A fixed rate mortgage is one in which the interest rate does not change. It is tied to the current prime rate and remains at this level for the life of the loan. Since the rate is locked in, these loans tend to start at higher rates than adjustable rate mortgages.

Adjustable Rate Mortgage (ARM)


An adjustable rate mortgage is one in which the interest rate can fluctuate based on the prime rate. These loans usually start with lower rates than fixed rate mortgages but over the life of the loan, the FRM usually comes out to be cheaper.

Variable Rate Mortgage


There are different types of hybrid mortgages that start as ARMs and then switch to FRMs. These are appealing options as they provide the most flexibility for the borrower. Some variable loans also allow you to adjust your monthly payment depending on the circumstances. Your lender can talk to you in depth about these options.

Balloon Payment Mortgage


With these mortgages, the rate and monthly payments tend to be lower. The catch is that once the term of the loan payments expires, the mortgage will still not be fully paid off.
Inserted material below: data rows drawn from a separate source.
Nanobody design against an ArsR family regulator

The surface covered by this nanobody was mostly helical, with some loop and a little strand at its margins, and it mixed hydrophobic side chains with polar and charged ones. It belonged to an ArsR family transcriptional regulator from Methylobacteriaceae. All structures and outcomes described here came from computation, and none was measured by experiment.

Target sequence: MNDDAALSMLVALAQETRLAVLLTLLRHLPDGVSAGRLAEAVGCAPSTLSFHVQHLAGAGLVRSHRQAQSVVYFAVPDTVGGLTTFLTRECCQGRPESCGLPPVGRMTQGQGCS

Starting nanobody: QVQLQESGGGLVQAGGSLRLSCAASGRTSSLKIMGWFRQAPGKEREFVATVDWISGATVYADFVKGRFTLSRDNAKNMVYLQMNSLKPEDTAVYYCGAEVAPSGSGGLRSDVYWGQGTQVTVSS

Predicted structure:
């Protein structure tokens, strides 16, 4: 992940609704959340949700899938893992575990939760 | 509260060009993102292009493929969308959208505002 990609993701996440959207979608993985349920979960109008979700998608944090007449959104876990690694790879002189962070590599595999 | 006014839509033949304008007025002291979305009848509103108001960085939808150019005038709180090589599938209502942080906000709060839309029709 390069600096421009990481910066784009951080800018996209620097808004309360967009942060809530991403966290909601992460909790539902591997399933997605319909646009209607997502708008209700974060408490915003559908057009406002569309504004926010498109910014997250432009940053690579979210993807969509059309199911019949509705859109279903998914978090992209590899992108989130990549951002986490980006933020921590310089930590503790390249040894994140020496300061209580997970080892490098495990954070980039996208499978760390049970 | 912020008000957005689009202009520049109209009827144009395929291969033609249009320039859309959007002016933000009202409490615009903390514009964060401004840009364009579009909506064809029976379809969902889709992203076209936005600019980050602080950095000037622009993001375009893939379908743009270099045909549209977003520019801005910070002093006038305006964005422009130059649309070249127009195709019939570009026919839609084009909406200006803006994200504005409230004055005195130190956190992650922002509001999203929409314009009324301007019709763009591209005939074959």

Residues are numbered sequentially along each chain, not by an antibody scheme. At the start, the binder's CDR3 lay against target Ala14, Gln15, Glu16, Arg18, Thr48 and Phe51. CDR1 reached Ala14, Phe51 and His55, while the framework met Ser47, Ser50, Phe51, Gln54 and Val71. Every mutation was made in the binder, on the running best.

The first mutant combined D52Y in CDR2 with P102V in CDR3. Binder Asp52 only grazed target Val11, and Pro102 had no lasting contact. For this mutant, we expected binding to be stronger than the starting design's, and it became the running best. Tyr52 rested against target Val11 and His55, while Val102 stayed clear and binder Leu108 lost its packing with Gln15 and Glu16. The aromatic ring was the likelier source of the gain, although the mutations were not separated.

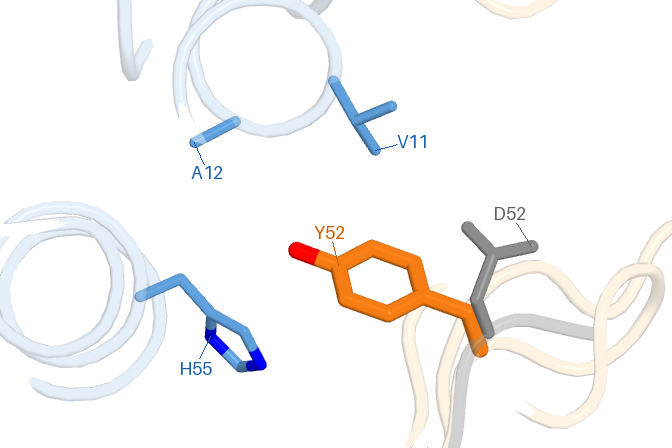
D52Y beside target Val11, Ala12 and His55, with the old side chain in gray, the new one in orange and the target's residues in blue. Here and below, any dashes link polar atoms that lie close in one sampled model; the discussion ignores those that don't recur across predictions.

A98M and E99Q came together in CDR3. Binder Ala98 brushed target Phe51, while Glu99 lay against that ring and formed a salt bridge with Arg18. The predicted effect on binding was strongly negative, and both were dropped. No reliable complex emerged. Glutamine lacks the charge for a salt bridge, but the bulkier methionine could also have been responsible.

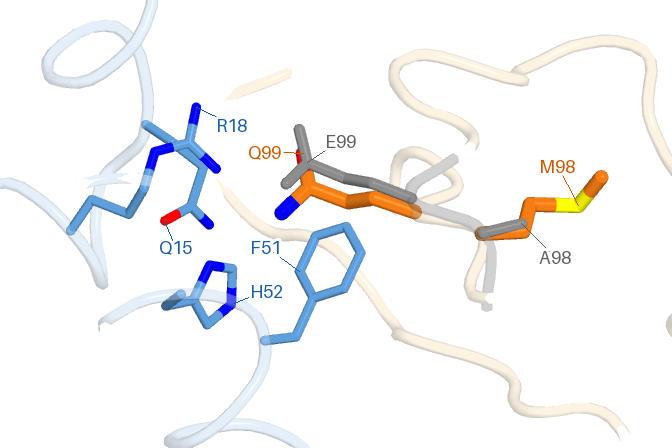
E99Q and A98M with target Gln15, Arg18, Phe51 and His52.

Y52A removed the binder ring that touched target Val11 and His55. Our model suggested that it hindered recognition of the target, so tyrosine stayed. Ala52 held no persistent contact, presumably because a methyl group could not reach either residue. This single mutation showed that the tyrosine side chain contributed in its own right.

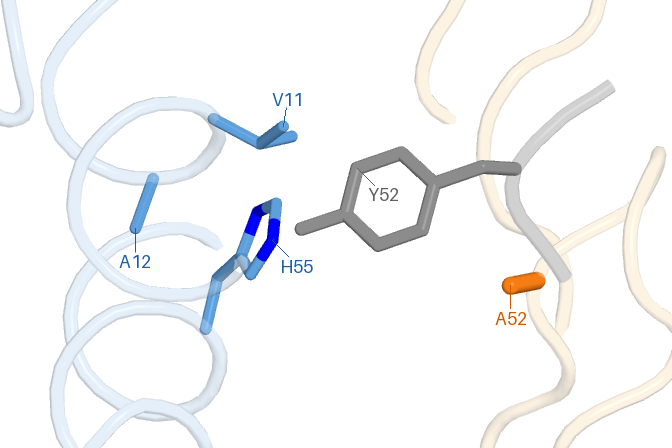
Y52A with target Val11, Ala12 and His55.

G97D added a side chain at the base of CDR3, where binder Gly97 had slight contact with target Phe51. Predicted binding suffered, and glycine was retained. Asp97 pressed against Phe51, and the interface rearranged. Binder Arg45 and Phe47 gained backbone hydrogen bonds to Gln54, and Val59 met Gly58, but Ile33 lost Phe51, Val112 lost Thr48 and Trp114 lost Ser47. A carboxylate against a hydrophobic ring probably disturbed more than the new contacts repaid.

The balloon payment is the larger amount required to take care of the remainder of the balance at the end of the mortgage loan term. This can be an appealing option but a tricky one, as borrowers without a plan for handling the balloon payment could find themselves in real trouble down the line.

80/20 Mortgages


An 80/20 mortgage involves a second mortgage taken out to cover the remainder of the costs of the home after the first loan has been applied. Borrowers choose an 80/20 mortgage in order to avoid paying Private Mortgage Insurance (PMI), which kicks in on loans for more than 80 percent of the price of the house.

Subprime Mortgage


If you have less than perfect credit, it may be difficult to get a mortgage loan. Subprime lenders offer loans to those without the credit for a traditional loan. These mortgages have a higher rate of interest to offset the risk to the lender. Only take out such a loan if you are sure you can afford to make the payments, no matter how persistent the lender is.